General information
- Location: Contai–Nandakumar Road, Nachinda, Purba Medinipur district, West Bengal India
- Coordinates: 21°52′26″N 87°45′08″E﻿ / ﻿21.873845°N 87.752123°E
- Elevation: 4 metres (13 ft)
- System: Kolkata Suburban Railway station
- Owner: Indian Railways
- Operator: South Eastern Railway
- Line: Tamluk–Digha branch line
- Platforms: 1
- Tracks: 1

Construction
- Structure type: Standard (on-ground station)
- Parking: No

Other information
- Status: Functioning
- Station code: NCN

History
- Opened: 2004
- Closed: present
- Electrified: 2012–13

Services
| Preceding station | Kolkata Suburban Railway |  |  | Following station |
| Kanthi towards Digha |  | South Eastern LineTamluk–Digha branch line |  | Henria towards Howrah Junction |

Route map

= Nachinda railway station =

Railway station in West Bengal, India

Nachinda railway station is a railway station on the Tamluk–Digha branch line of South Eastern Railway zone of Indian Railways.
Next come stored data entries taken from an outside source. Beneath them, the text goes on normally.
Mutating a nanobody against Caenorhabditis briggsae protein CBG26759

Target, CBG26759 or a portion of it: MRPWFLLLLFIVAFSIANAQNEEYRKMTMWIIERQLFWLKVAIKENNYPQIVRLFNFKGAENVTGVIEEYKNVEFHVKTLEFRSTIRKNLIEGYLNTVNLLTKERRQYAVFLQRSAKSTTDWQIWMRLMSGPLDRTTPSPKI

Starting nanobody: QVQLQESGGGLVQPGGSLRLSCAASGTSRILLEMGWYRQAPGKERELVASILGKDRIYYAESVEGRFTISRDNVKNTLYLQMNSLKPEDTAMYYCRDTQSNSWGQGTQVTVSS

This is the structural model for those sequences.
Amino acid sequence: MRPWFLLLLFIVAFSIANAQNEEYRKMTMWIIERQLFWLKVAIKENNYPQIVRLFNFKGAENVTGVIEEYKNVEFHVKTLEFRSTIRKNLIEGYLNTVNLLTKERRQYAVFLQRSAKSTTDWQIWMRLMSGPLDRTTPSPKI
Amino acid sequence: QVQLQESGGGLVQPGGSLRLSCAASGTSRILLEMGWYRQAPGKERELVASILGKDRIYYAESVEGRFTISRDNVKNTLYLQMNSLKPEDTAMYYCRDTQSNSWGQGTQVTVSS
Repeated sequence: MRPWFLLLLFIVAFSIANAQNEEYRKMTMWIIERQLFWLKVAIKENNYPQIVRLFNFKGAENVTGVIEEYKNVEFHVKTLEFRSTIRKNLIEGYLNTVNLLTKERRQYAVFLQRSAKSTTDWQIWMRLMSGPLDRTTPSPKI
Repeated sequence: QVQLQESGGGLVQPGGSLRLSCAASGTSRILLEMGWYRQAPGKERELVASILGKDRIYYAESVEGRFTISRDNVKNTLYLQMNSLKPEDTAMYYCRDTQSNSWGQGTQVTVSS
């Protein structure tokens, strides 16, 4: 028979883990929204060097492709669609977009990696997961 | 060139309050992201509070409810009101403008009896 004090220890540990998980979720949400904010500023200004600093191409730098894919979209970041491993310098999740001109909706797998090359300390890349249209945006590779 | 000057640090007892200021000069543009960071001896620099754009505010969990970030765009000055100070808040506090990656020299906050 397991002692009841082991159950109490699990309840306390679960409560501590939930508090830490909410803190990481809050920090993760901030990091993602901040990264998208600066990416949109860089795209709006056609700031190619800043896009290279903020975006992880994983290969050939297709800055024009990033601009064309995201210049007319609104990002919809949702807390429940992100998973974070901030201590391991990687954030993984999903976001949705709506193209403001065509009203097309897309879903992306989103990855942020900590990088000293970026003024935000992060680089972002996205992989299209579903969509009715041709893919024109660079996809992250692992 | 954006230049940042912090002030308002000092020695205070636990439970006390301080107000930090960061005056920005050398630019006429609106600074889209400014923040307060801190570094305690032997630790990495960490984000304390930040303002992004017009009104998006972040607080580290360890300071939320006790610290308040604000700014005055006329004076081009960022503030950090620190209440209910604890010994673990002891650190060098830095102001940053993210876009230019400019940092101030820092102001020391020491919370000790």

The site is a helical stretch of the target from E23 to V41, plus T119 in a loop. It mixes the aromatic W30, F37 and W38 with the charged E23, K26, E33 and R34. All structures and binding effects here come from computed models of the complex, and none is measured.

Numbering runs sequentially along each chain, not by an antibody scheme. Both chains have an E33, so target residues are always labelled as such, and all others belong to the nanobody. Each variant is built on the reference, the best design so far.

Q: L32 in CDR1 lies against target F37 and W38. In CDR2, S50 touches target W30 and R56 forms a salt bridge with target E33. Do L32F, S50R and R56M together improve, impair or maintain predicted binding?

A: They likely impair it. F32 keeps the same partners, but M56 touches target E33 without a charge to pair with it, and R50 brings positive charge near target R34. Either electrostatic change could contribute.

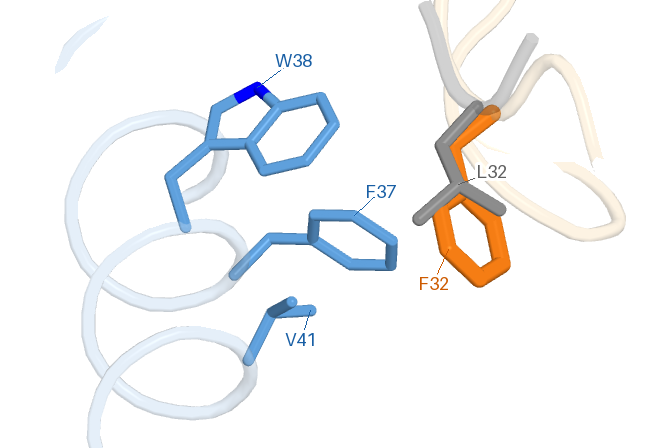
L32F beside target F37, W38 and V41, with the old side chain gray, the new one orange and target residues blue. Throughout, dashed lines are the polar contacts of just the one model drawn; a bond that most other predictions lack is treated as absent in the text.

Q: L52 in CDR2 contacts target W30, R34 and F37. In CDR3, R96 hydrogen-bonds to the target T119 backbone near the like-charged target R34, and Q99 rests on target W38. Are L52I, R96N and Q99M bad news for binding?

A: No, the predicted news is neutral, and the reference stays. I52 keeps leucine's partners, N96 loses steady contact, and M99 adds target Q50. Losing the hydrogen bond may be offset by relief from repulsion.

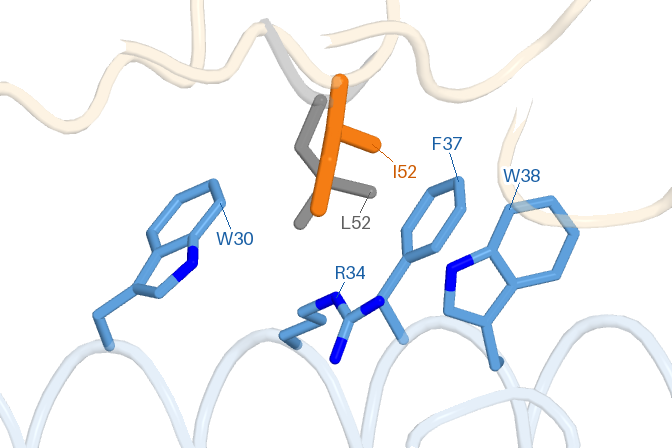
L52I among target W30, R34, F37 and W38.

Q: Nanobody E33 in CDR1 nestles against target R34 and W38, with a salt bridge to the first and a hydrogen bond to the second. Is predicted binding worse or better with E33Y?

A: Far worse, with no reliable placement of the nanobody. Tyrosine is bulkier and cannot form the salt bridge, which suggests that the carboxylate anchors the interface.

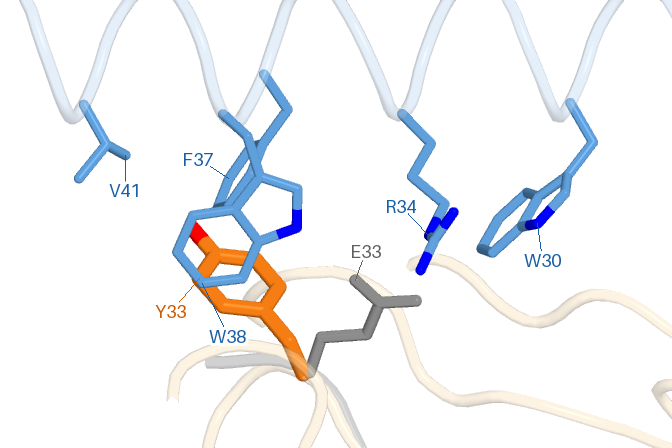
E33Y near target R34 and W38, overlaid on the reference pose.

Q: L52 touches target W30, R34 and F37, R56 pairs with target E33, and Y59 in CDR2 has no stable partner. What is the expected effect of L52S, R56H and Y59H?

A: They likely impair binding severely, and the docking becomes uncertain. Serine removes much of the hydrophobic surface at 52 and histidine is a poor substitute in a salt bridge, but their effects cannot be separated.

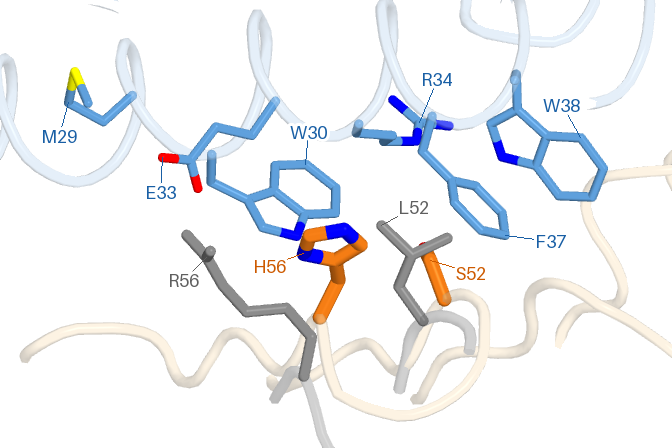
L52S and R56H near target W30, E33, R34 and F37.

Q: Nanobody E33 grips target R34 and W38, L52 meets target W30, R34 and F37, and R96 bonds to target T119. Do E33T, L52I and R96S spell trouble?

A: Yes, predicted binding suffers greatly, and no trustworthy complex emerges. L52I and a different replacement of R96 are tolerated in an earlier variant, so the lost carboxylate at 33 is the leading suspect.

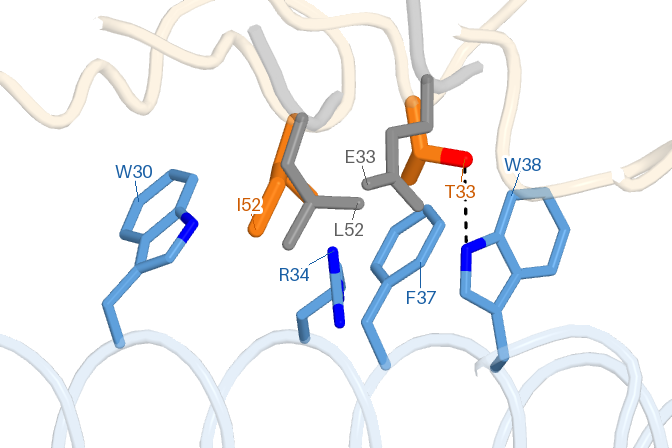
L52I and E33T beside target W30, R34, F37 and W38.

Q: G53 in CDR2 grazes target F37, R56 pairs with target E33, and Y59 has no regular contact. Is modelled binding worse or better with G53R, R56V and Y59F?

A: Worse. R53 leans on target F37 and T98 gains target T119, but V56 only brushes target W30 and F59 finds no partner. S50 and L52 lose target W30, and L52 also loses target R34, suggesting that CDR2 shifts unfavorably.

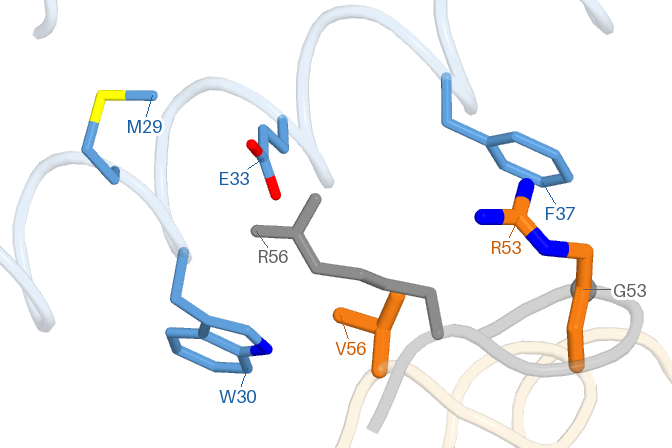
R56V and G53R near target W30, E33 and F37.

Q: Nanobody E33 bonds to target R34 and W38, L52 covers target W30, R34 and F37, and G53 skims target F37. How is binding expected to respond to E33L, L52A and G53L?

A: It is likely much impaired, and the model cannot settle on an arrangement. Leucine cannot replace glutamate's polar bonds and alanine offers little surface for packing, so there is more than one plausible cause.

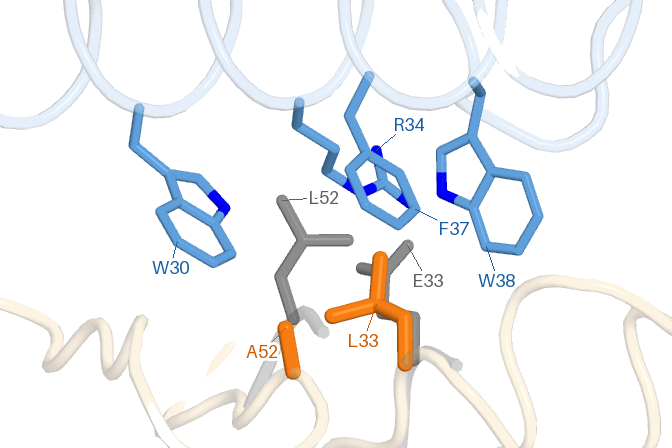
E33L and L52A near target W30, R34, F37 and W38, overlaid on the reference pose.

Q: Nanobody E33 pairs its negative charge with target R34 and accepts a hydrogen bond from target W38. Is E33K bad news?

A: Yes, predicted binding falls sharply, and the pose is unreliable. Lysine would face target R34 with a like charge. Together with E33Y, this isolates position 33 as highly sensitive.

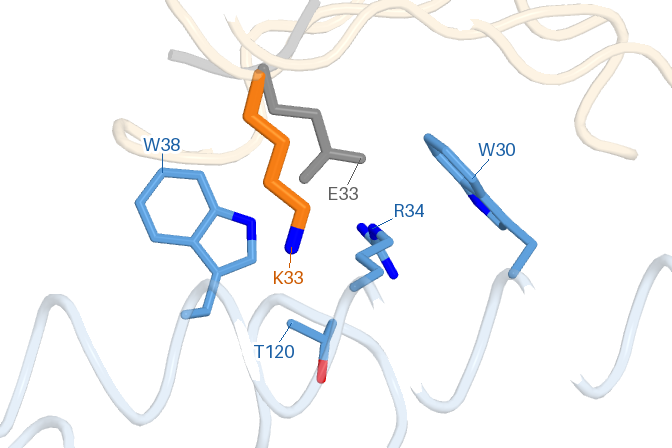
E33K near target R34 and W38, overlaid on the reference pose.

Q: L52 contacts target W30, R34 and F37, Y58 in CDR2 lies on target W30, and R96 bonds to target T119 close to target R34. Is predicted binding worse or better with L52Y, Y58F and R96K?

The railway station is situated beside Contai–Nandakumar Road at Nachinda in Purba Medinipur district in the Indian state of West Bengal.

==History==
The Tamluk–Digha line was sanctioned in 1984–85 Railway Budget at an estimated cost of around Rs 74 crore. Finally this line was opened in 2004. This track including Nachinda railway station was electrified in 2012–13.